Nina Danino
Artist and Filmmaker
UK
Voted for
Film | Year | Director |
---|---|---|
The Gospel According to St. Matthew | 1964 | Pier Paolo Pasolini |
Le Mépris | 1963 | Jean-Luc Godard |
FATA MORGANA | 1971 | Werner Herzog |
Performance | 1970 | Donald Cammell, Nicolas Roeg |
Temenos | 1998 | Nina Danino |
The Angelic Conversation | 1985 | Derek Jarman |
La dolce vita | 1960 | Federico Fellini |
Diary of a Country Priest | 1951 | Robert Bresson |
Comments
The Gospel According to St. Matthew
This was the first film I ever saw that made me question what I was watching.
Le Mépris
Beautiful technicolor, the Mediterranean, the house.
FATA MORGANA
The strange readings from creation myth, everything is strange and wonderful. Sea of Joy by Blind Faith.
Performance
London in the 70s as I first knew it - Notting Hill. A great soundtrack including Ry Cooder, menacing and mysterious.
Temenos
Why not - it has an amazing soundtrack and incredible images.
The Angelic Conversation
Beautiful recital of poems and very hypnotic.
La dolce vita
A masterful panorama of Roman jet-setting life. Ambitious, epic, with scenes that are indelible in cinema and personal memory.

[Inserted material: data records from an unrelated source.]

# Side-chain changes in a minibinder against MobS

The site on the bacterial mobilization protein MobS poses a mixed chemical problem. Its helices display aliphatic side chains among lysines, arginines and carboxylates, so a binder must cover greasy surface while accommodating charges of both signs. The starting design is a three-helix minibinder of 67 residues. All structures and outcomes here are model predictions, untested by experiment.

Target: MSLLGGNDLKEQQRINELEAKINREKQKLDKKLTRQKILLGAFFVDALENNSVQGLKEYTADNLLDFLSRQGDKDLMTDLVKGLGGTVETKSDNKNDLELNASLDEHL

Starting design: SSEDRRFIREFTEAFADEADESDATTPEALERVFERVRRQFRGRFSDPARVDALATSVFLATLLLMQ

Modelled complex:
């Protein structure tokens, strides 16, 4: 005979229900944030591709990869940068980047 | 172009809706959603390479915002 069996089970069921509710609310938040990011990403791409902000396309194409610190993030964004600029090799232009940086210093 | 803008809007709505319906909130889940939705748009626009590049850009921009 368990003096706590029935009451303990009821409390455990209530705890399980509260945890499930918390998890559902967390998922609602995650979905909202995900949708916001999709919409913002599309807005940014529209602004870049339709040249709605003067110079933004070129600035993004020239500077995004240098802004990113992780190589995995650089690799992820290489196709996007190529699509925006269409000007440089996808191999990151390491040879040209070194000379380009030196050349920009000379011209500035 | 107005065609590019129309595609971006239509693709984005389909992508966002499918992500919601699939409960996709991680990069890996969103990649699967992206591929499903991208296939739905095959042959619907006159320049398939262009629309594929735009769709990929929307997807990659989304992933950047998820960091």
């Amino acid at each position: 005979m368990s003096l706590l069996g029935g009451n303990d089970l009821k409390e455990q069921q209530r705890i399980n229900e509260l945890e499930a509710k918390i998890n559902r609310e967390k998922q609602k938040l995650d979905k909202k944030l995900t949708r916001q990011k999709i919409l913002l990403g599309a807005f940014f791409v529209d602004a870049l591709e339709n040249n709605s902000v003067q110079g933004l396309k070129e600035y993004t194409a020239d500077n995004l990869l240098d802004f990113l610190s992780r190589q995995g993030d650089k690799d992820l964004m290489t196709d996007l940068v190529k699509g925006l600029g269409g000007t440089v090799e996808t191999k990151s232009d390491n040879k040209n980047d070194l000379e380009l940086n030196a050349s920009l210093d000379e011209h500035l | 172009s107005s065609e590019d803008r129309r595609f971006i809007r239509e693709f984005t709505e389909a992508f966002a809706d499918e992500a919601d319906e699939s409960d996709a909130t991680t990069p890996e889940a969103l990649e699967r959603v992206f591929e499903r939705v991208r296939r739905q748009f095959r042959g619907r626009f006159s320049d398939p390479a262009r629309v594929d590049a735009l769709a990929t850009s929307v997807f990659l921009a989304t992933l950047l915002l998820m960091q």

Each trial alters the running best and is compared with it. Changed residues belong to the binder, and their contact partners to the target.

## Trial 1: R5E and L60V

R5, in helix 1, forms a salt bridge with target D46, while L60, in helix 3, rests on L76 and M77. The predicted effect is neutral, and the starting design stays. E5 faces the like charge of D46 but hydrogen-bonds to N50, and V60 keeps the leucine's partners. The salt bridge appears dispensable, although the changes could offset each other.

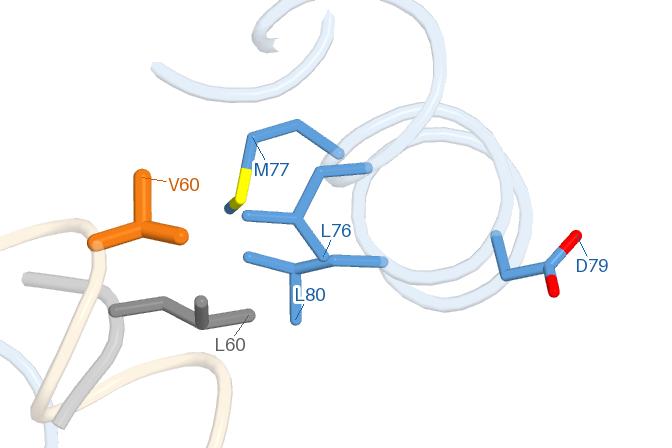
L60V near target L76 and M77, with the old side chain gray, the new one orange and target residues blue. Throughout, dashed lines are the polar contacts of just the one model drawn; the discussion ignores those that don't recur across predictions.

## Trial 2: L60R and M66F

The opening is in my short film Sweet Child.
Diary of a Country Priest
For its working out of a moral dilemma and the representation of interior life in cinema.
Further remarks
I'm using the word "Great' as my guide - many films are colloquially great - in the American sense of meaning very good and enjoyable, and many add to the intellectual and visual history of cinema, but I have chosen the ones that to me are above this. As an experimental filmmaker I seem not to have chosen many classical experimental films. Can I add The Chelsea Girls (1966), a tour-de-force which is included in my film Solitude (2022). Perhaps I would substitute Diary of a Country Priest for The Chelsea Girls, which may be a greater film.